Angel got there first, then KT and I showed up, I walked in, she sees me before I see her... She calls my name and I recognize her voice, I turn and see her, she looks exactly like her pictures. So cute. We got our table, and we waited for her girlfriend, who was a few minutes late. We sat there at the table, kind of making small talk, then Angel looks and tells me that Jo(her girlfriend) is here.. I turn around and get my first actual look... I had seen a picture, but it didn't really do her justice. She was a lot taller than I had expected, her legs were mmm. And she has gorgeous eyes... But im not allowed to talk about her, cause im sure Angel will read this eventually...

So, breakfast went really well, Jo was totally cool, and under different circumstance, im sure we wouldve been friends... I tried, and she put forth a solid effort, but I made her uncomfortable, and a little jealous.
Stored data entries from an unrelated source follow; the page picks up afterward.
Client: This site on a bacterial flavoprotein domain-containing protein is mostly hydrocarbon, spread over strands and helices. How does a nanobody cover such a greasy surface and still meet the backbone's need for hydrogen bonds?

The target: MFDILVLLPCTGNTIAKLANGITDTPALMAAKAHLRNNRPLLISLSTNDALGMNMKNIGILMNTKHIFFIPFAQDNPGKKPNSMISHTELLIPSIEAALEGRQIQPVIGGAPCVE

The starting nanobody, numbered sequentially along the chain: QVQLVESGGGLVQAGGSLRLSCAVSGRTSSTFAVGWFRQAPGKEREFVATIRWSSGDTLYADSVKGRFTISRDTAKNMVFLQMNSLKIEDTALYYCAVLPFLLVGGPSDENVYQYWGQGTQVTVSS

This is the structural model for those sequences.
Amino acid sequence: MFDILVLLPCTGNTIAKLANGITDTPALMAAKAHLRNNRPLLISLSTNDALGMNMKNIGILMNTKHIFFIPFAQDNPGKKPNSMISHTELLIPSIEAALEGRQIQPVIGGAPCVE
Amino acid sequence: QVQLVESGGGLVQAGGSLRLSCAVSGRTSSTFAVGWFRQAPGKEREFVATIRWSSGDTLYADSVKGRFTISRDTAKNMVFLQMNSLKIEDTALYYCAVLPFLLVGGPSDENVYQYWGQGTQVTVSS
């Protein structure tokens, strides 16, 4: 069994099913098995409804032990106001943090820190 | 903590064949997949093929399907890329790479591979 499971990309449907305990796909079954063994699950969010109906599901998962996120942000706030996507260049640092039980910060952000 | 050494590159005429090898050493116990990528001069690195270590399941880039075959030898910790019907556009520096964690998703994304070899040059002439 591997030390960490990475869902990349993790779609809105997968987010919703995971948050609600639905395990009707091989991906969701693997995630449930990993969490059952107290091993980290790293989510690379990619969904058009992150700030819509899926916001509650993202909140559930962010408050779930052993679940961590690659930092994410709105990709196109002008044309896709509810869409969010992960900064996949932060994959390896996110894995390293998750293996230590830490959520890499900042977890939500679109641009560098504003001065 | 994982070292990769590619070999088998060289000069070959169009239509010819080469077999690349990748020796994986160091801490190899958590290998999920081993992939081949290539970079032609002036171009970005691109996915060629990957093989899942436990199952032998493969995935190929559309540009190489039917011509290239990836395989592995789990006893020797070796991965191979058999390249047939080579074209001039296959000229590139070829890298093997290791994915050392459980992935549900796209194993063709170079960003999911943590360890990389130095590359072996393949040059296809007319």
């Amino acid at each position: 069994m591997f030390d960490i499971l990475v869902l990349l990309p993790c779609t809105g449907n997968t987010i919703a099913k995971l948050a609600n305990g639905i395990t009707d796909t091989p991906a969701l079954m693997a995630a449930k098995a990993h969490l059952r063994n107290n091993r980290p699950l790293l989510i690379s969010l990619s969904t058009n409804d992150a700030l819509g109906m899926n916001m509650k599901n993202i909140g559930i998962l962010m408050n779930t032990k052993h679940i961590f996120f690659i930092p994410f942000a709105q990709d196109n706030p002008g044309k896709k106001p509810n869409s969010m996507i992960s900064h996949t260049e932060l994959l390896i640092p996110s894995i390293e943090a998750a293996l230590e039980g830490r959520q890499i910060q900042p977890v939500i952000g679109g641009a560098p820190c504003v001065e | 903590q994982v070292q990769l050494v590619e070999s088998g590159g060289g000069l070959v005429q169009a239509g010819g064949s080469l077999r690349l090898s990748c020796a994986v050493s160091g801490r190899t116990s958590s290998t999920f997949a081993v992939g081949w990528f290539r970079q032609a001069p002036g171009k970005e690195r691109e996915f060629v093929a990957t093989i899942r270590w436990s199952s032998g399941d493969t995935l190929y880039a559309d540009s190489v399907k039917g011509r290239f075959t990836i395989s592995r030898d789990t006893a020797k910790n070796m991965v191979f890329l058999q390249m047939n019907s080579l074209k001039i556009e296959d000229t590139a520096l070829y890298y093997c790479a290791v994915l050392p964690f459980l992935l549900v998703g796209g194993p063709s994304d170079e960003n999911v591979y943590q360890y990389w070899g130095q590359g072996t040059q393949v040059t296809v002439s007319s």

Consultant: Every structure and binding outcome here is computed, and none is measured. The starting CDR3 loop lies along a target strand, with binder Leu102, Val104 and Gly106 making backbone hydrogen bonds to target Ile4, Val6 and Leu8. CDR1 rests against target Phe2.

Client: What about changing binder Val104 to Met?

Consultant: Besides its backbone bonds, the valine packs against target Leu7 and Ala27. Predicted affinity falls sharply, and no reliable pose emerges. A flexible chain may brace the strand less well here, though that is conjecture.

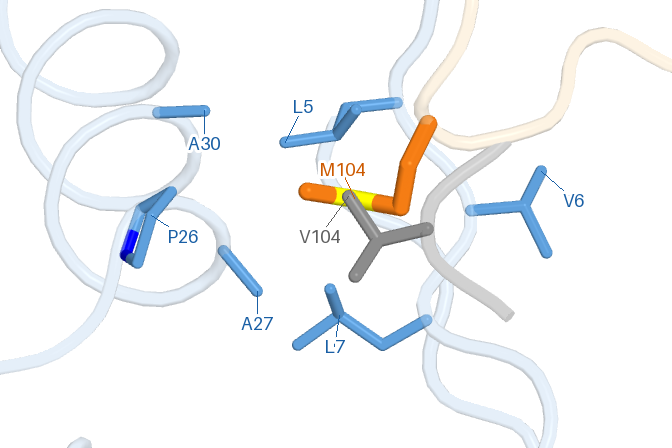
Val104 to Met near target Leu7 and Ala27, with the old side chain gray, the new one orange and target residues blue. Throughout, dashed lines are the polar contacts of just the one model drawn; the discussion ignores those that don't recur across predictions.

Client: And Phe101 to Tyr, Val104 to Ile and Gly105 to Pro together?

She would never admit it, nor would she say anything, but I could tell. Anyway, it was great, and we go to leave, and we are saying goodbye, and out of nowhere, Angel decides to hug me. Wrong choice... It was like one of those slow motion moments when you realize someone is about to do something really stupid... I saw the look on Jo's face, and it killed me. Curse my uncontrollable empathy. But before I could stop it, she was hugging me. A part of me wishes I stopped it, I coulda straight armed her, or SOMETHING... But it happened, and I promptly booked it out of there, but not before hearing Jo get a lil upset. I didn't think much of it, cause there was nothing really between us, and therefore- nothing to be jealous of.

Later we ended up going to dinner with KT's lesbian friends. Cute couple. Over dinner we were talking and they asked KT if she was ok with gay men. To which KT replied that if she was ok with Gay women, she was ok with gay men, then she asked why. And they told her that one of her friends had come out to them, and they just wanted to know if she was safe. KT, Ms. HorribleGaydar, had no clue who it could be. I called it and I wasn't even really friends with the guy. Which in retrospect, I kinda outted him, but KT's safe, so I don't really feel bad.

All in all I had a fetching great time. It was so nice... just to be around people that accept that. And thats the end of this part, I'm breaking the explanation of the weekend up, cause this is too long already... and i've soo much more to say.